NGS is also emerging as critical in understanding cancer. By using NGS-driven targeted therapies and diagnostic tools, oncologists can advance the accuracy and sensitivity of treatments by making them personal. So why is NGS the future of personalized cancer care?
What is NGS?
DNA sequencing is not new. It has been around since the late 1970s. It refers to the ability to read the order of genes in DNA. NGS uses the amplicon technique to sequence genetic code, allowing for parallel identification of multiple small code fragments. It is technology able to increase the speed and reduce the cost of DNA sequencing.
Cancer and NGS
Cancer is still a bit of a mystery, but we do know that it develops due to DNA mutations that can accumulate. By using NGS, researchers are developing a better understanding of cancer genomes throughout the various types of the disease.

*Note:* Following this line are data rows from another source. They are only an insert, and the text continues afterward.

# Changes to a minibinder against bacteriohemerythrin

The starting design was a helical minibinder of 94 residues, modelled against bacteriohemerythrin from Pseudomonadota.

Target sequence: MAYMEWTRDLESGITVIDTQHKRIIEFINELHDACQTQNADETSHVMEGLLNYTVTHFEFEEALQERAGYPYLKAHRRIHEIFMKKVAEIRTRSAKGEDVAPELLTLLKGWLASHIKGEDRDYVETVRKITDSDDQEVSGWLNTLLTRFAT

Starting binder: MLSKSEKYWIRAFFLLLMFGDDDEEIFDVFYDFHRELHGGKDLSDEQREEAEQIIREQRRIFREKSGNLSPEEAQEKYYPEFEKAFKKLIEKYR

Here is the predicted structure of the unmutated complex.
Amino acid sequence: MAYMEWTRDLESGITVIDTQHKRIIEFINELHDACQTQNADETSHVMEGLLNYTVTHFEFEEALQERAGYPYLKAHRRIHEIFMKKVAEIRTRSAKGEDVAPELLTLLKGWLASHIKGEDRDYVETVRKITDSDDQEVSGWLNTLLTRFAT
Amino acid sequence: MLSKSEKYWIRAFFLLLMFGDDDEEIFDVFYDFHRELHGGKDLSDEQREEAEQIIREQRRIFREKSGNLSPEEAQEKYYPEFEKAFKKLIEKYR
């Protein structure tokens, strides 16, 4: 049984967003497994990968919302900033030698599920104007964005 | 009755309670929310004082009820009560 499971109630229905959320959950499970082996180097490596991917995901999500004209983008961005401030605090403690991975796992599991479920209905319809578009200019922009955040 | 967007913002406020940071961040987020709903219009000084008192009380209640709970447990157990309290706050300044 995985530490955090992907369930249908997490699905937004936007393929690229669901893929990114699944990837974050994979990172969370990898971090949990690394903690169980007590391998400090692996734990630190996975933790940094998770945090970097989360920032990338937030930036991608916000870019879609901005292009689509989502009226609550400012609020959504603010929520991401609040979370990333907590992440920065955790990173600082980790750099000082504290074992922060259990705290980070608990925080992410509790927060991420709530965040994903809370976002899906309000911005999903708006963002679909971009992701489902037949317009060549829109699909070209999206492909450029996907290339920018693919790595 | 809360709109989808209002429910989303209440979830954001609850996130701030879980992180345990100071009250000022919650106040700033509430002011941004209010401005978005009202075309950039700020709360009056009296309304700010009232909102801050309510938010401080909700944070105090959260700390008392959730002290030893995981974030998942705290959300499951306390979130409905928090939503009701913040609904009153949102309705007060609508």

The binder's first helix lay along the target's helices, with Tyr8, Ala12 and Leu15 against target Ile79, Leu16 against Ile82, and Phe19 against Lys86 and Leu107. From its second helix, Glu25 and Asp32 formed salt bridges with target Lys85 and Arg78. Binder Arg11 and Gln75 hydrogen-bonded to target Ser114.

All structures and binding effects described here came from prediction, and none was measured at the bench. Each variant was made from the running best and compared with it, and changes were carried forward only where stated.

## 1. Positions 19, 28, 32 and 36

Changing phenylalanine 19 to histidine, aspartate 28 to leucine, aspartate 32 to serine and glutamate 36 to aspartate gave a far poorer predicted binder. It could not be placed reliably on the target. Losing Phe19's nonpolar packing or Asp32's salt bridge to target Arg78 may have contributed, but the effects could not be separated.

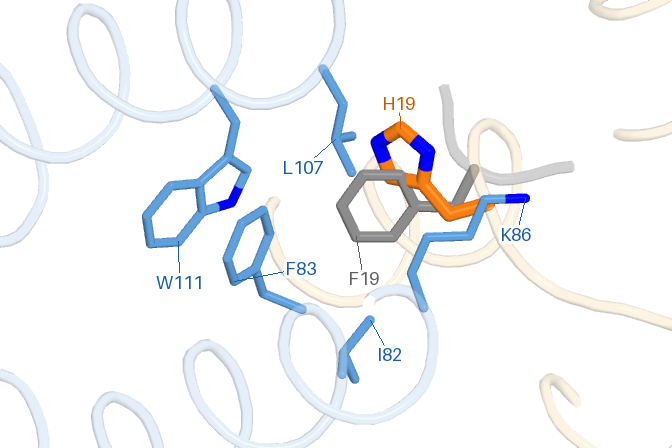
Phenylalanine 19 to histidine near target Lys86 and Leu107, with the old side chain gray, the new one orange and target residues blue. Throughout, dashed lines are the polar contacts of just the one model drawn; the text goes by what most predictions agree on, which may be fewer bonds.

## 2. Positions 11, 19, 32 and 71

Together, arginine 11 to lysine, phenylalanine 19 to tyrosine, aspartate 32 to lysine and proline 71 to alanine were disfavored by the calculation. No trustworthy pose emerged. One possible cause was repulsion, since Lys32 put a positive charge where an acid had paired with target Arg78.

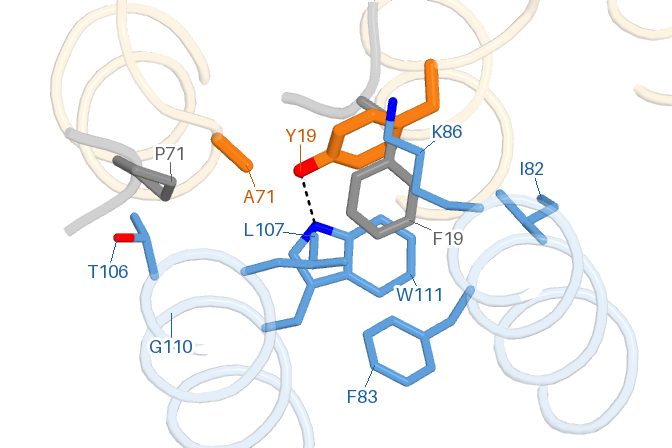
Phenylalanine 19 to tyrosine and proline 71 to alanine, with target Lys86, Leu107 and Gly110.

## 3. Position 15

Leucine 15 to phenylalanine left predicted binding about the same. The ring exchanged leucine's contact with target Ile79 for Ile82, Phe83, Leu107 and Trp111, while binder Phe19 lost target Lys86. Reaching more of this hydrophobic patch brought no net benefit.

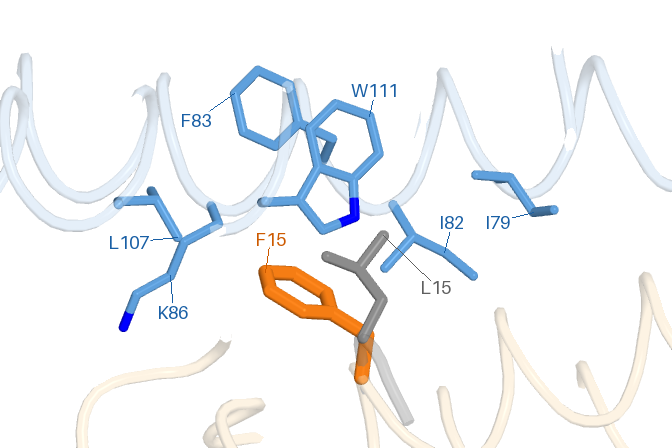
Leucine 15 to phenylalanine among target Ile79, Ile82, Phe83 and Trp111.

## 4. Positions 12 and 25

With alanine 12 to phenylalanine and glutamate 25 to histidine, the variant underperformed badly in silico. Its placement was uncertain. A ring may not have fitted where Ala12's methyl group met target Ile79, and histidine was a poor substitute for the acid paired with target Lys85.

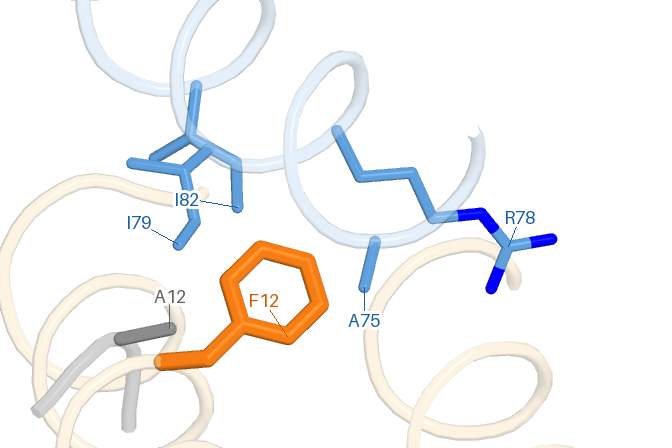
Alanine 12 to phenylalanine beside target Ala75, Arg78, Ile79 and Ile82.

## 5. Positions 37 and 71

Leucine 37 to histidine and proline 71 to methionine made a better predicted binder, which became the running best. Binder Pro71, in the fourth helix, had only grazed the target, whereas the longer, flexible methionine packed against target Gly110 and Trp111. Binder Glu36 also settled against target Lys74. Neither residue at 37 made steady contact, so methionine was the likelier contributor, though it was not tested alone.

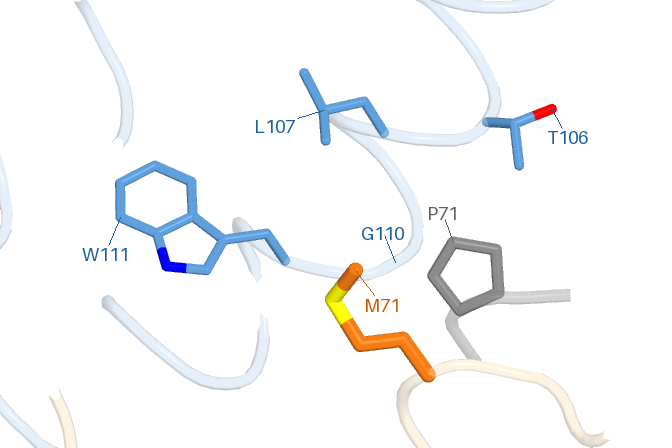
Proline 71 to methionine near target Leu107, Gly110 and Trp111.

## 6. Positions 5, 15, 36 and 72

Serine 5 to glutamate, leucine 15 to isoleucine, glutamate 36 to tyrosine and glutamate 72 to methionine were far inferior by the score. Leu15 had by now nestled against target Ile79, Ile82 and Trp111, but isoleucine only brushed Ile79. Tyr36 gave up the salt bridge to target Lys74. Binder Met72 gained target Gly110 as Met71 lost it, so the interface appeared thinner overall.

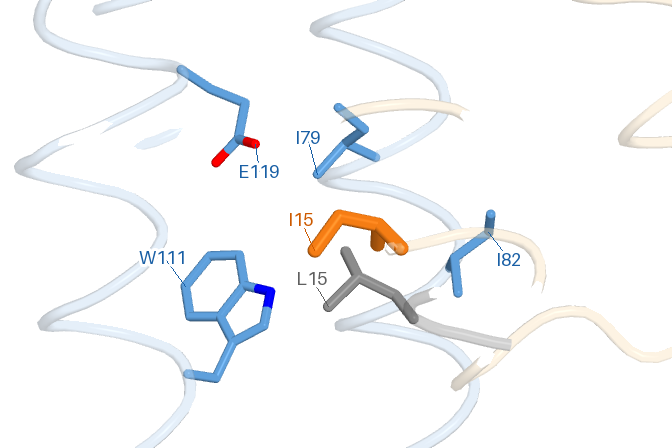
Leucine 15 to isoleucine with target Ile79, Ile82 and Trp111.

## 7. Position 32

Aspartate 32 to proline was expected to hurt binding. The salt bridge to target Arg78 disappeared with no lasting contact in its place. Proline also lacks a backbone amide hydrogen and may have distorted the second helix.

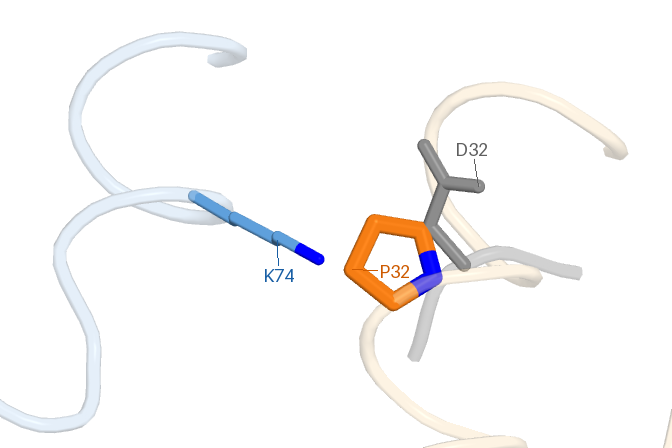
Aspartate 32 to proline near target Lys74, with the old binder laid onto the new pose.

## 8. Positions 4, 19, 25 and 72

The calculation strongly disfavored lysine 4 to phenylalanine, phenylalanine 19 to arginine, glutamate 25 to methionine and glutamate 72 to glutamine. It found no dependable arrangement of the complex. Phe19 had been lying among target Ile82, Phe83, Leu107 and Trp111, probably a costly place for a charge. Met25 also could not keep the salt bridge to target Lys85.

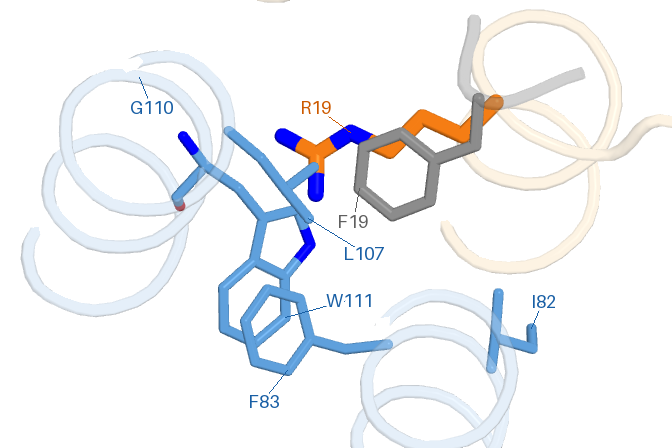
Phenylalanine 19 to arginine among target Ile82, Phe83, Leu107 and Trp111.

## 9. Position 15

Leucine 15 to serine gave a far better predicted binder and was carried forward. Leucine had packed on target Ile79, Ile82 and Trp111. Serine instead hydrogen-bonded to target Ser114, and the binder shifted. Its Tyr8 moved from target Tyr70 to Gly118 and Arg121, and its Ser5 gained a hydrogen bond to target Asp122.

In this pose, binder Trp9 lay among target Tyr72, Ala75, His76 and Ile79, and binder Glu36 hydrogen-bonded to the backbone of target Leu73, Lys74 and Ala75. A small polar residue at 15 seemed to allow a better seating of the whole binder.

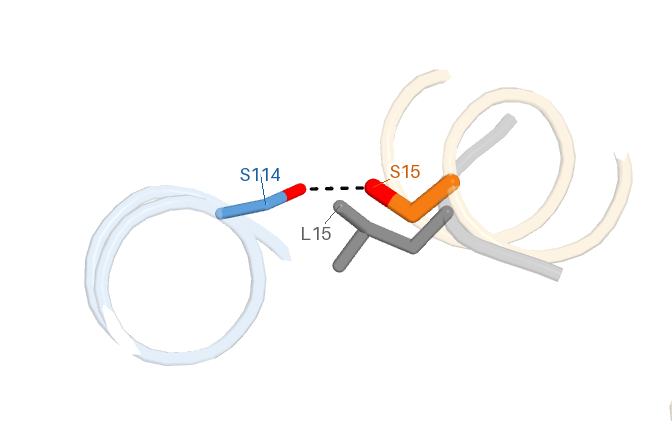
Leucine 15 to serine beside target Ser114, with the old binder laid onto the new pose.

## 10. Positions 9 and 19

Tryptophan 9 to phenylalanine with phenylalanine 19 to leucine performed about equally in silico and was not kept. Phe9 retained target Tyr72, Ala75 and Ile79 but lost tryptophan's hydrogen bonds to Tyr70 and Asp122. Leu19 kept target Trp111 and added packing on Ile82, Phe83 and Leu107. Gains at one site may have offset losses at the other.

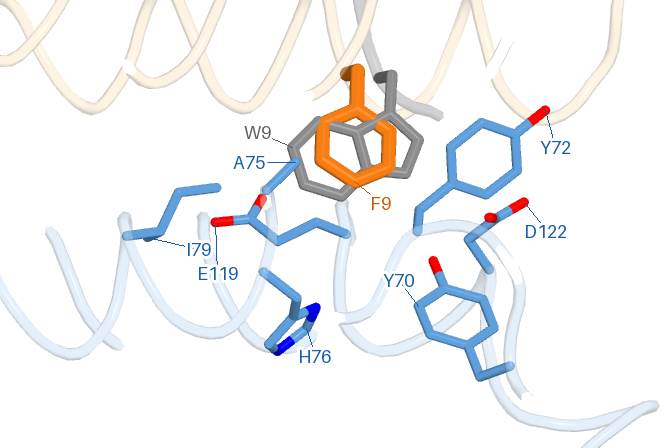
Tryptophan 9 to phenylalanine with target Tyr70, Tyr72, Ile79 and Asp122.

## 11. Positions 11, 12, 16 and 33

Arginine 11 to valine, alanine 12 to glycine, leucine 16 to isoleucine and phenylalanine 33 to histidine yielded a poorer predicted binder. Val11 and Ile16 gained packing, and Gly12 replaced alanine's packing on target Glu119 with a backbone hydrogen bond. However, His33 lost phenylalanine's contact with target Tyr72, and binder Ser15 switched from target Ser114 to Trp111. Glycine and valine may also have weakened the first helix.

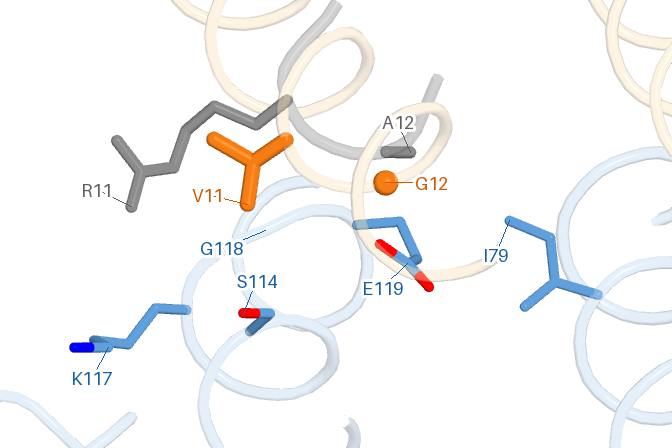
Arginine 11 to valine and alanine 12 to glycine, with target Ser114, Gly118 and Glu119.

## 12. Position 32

By understanding the mechanism behind cancer genesis, they can sequence cancer genomes for each patient. That means more targeted treatment options.
The benefits of next-generation sequencing go beyond just cancer research. NGS is used to study diabetes, infectious diseases, and immunologic disorders.
NGS and Individualized Oncology
Cancer is unlike most kinds of diseases. It has a very personal path that relies on the mutations. Understanding those mutations will impact the diagnosis and management of the disease per patient. With whole-genome sequencing, scientists can also map the sequences and identify mutations on a local and regional scale.
NGS allows for the detection of novel and unusual somatic mutations in a variety of cancers, including:
- Renal cell carcinoma
- Small-cell lung
- Acute myelogenous leukemia
- Chronic lymphocytic leukemia
Whole-genome sequencing using NGS technology allows researchers to identify even the rarest forms of cancer. They can also use this science to create therapeutic targets.
Detecting Hereditary Forms of Cancer
Certain cancers, such as breast and ovarian, tend to run in families. Around 10 percent of cancers pass from generation to generation. Current genetic testing techniques such as Sanger can identify mutations, but it’s costly and time-consuming. It is effective only for more common forms of the disease, too
Next-generation sequencing can advance the testing by pinpointing rare cancers, as well. Since it allows for testing multiple genes at one time, it offers an improved variation detection rate. That is not seen in current testing methodologies, which often miss some variations.
In one study, researchers tested families at risk for breast cancer and were able to find 52 previously undetected mutations. NGS also reduces the cost of testing and turn-around time.
With NGS, they can take that information and create a personalized cancer treatment. The process has been used successfully for the treatment of prostate cancer. NGS will enable oncologists to help more patients with targeted cancer treatments.